Sometimes, when I walk by the water alone and look at the swans, I remember the artificial lake I read about in a book of old swan tales that I was given as a present many years ago. The lake was made by the servants of a king called Karan, who wanted it to be the meeting place of all the birds in the world. At that time the swans had their own kingdom far away in Lake Manasa, in the mountains near Tibet. King Karan had heard of Lake Manasa, and dreamed that his lake should rival it in beauty.  In summer the young swans of Manasa would fly overhead and take home reports of this clear lake that rivalled theirs, with fish of every colour in its depths and flowers of every colour on its margins. They’d swoop down to drink, but they would never linger: they fed only on freshwater pearls, and there were no pearls on the bed of the artificial lake. Recently I looked for the book on my shelf, but I probably lost it long ago, or left it behind somewhere when I outgrew fairytales and other childish things.

2.

I remember the day the famine came to the swans of Lake Manasa.
              The swans, the story said, had eaten all the pearls in the lake. Then the pair that were the bravest among them flew off in search of fresh pearls. They flew over all the world’s lakes, but were too proud to stop for food and water. One day, they flew over a lake that was surrounded by pearls that gleamed on the petals of the flowers and on the grass like dewdrops. The male swan swooped down to pick up the pearls: tired, he set his feet on the grass, but soon he found his silver left foot was caught in a trap concealed in a net on which the pearls had been woven.  King Karan, who had been watching the swans from a terrace, approached and said to the swan in the trap: “Eat, swan, eat the pearls I laid out for you! Eat and I’ll let you go.” And the swan replied:  “Never! You have tricked me.” Karan cried: “Why will you not eat? Have I not made a lake for you that rivals Manasa in beauty? And am I not generous? Have I not laid seed pearls around it for you and your army of swans to feed on?” Then the swan’s wife said from her perch in the air: “Kings do not imprison the innocent. Kings do not war against women.”
              In one version the swan’s wife flew away to look for help; in another, the king’s men shot her down with a golden arrow. In a third telling, the swan didn’t even have a wife; the one who came to rescue him from King Kiran was his intrepid friend.


3. 

One night, in a coach, on my way home in the winter darkness, I was searching on my mobile phone for swan stories, and found a picture of a pair of swans I’d seen in the book I lost. One was skimming the deep blue water, looking at the sky; the other raised her head from what seemed at first glance to be a tangled nest of thorns in the river. But if you looked again, you could see that she was in the embrace of a giant black bird, his grey beak at her throat, one black talon on her wing and the other on her white and bleeding breast, and what seemed to be water wasn’t water at all, it was darkening sky. The body of the swan lay on night-dark soil. Underneath the picture was the legend: Between you and me there is no kinship.
             They say that once a wounded crow who had flown too high in the sky fell into the swans’ nest.

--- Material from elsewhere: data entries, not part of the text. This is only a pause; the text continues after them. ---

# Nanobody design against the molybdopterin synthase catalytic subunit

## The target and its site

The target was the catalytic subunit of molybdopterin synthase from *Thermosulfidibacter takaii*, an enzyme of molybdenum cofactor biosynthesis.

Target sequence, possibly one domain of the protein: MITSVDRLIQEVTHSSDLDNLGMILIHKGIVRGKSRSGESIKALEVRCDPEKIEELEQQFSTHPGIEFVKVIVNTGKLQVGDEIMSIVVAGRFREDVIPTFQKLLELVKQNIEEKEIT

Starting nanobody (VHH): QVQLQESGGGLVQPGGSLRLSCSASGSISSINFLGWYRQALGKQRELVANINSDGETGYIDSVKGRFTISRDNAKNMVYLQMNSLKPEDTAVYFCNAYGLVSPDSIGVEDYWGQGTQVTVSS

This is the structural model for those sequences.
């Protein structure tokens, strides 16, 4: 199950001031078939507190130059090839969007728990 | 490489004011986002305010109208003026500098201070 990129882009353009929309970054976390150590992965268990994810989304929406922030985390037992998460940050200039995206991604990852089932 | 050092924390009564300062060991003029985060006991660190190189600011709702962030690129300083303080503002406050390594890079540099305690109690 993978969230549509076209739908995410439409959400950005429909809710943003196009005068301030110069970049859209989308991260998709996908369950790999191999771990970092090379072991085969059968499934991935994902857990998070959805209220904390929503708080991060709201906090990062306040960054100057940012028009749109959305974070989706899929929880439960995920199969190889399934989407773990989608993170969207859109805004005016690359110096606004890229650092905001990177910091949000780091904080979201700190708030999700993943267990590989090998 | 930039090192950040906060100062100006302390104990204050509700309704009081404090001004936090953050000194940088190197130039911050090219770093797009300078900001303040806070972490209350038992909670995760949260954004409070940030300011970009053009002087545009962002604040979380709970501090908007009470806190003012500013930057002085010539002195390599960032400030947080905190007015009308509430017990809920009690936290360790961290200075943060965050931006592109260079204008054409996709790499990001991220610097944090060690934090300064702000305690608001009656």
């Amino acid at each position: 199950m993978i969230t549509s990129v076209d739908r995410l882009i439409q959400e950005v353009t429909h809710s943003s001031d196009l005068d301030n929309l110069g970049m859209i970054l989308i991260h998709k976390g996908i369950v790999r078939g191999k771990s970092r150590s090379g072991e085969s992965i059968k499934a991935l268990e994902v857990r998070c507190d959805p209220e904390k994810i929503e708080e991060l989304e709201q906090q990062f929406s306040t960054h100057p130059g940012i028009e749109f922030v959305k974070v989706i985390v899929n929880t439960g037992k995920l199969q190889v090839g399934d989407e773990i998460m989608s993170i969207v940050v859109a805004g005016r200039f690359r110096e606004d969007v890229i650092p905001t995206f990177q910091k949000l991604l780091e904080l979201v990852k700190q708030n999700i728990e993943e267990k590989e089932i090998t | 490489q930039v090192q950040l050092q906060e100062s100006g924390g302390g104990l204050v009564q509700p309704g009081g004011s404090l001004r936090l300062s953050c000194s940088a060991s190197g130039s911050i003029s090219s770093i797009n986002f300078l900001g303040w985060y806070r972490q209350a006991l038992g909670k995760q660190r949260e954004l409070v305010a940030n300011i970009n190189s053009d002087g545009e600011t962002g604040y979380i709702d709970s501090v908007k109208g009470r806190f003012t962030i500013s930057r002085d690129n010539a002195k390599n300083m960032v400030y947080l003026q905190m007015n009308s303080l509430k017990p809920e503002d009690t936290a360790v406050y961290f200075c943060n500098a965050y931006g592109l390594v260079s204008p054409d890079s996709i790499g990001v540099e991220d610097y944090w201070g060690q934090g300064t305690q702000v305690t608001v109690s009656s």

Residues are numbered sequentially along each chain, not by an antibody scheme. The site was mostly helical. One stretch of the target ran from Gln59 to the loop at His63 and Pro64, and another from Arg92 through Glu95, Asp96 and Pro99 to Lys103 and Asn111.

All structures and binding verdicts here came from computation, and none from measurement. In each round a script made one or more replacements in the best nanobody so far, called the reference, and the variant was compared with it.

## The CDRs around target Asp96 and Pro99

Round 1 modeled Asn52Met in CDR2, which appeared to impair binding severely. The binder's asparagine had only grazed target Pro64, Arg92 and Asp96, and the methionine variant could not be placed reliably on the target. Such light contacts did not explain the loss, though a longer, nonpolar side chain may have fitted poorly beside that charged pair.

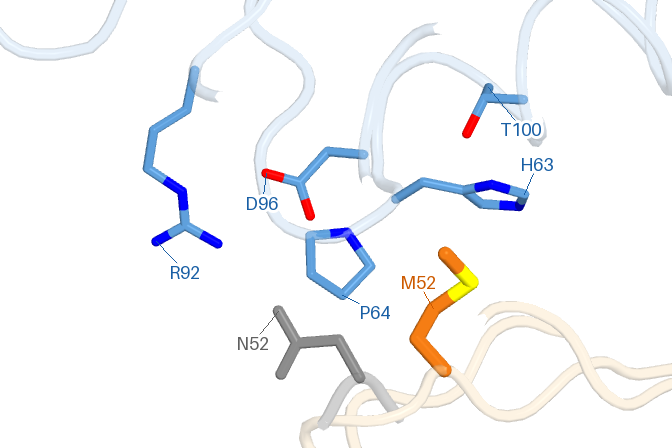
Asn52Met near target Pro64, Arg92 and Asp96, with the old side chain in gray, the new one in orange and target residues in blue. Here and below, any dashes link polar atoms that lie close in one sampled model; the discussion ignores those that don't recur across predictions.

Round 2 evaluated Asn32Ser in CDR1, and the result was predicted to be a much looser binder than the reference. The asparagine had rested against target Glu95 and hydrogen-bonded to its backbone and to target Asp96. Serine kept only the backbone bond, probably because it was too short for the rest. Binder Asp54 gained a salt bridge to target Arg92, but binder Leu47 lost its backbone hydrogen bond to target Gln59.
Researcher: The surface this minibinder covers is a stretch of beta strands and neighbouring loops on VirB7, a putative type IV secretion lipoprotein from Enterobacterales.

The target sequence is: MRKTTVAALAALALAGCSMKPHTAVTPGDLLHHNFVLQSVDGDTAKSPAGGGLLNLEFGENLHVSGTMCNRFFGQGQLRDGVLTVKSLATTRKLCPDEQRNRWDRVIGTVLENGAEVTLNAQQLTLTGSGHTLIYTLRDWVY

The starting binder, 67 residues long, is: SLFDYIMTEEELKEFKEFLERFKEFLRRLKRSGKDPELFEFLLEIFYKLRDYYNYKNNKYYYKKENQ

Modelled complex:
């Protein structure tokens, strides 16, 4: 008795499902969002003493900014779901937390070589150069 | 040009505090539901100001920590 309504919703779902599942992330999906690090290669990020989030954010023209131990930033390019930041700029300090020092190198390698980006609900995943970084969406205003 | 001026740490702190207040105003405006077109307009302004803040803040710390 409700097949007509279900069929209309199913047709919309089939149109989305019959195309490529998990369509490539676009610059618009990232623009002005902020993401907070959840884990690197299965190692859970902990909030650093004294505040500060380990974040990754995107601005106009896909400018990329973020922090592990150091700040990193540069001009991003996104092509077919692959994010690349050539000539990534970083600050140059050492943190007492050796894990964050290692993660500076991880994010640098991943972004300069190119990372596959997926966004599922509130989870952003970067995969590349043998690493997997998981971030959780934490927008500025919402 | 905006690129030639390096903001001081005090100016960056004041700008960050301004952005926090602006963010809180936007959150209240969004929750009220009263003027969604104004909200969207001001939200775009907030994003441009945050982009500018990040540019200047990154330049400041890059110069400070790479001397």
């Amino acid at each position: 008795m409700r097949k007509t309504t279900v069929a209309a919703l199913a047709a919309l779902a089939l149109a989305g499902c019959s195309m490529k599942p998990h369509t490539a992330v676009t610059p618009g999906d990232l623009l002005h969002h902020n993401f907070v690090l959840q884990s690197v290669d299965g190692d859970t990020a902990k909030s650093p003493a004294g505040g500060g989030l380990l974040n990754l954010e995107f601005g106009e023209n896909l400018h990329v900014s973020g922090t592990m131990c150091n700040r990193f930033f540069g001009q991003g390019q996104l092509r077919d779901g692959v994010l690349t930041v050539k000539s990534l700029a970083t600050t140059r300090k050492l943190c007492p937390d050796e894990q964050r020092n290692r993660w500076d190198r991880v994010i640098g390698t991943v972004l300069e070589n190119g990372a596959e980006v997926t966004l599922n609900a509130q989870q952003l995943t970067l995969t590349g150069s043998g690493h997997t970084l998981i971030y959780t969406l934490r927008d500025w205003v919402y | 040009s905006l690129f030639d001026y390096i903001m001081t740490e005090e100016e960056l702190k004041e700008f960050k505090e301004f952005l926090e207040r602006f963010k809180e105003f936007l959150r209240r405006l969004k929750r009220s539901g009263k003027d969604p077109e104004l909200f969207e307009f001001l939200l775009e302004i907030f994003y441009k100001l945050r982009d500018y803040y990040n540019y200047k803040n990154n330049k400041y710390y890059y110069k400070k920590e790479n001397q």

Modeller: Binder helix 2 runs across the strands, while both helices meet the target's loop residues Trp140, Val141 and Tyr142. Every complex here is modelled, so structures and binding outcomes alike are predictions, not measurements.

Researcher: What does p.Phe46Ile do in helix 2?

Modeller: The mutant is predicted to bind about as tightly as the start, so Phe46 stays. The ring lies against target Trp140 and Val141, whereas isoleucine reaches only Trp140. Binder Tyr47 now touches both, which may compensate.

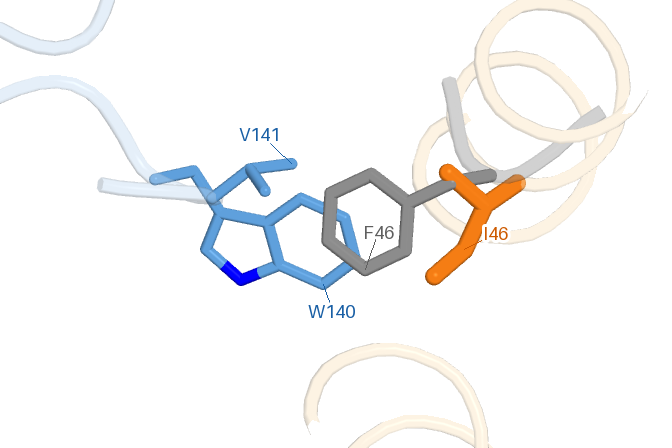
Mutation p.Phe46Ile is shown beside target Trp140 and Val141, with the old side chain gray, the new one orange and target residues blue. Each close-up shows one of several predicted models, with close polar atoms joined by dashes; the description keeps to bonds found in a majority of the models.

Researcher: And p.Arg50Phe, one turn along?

The swan gave the hungry, tired crow refuge, but it was an ambush. The crow claimed that he had come to reclaim his mate, the swan’s wife. An army of a hundred crows swooped down from above them to peck at the swan’s wings and at his eyes; they chased him away from his nest at the lake’s edge. The swan hovered in the air above his wife, held off by the army of crows, and the wind was his home and a cloud his nest, and he cried for his mate.
- And the cry of a swan is a fearful thing -
             Why, in the picture, was the swan looking away from the crow and from his bleeding wife?  In the story, I remembered, ‘between you and me there is no kinship’ were the words the swan said to the crow when he offered him refuge.
But the picture left me wondering. Were those cruel words the swan’s farewell to his mate?
- And the cry of a swan torn away from a mate is a fearful thing.

4.

One summer afternoon, in the light rain, I stood by the edge of the lake and watched the swan’s wife. She skimmed the green surface of the water, preened a wing, and searched in the reeds for her reflection.

 
Poet's Note: Last year I was working on a story I'd been commissioned to write, about a woman who loved a swan, and inevitably I looked to old Buddhist fables for inspirational sources. But as I was searching for stories I came upon a series of tales about swans connected with the Raja Rasalu cycle of stories from old Punjab. Some of these had been retold by the folklorist Flora Annie Steel, in a beautiful book, Tales of the Punjab, which I keep by my desk. Among the many stories I found was the story of the swans and the crows, told partly in verse and illustrated by the images of swans and crows I describe in this story. (I've been looking for the picture, but have never found it again.)

When I’d finished several versions of my story, I was left with these tales around me on the cutting room floor. They continued to shadow me. I don’t often write verse, so my idea was to compose something resembling a poem in prose, and include both the swan tales and their (re)teller. My tales are combinations of several versions of the old stories and songs.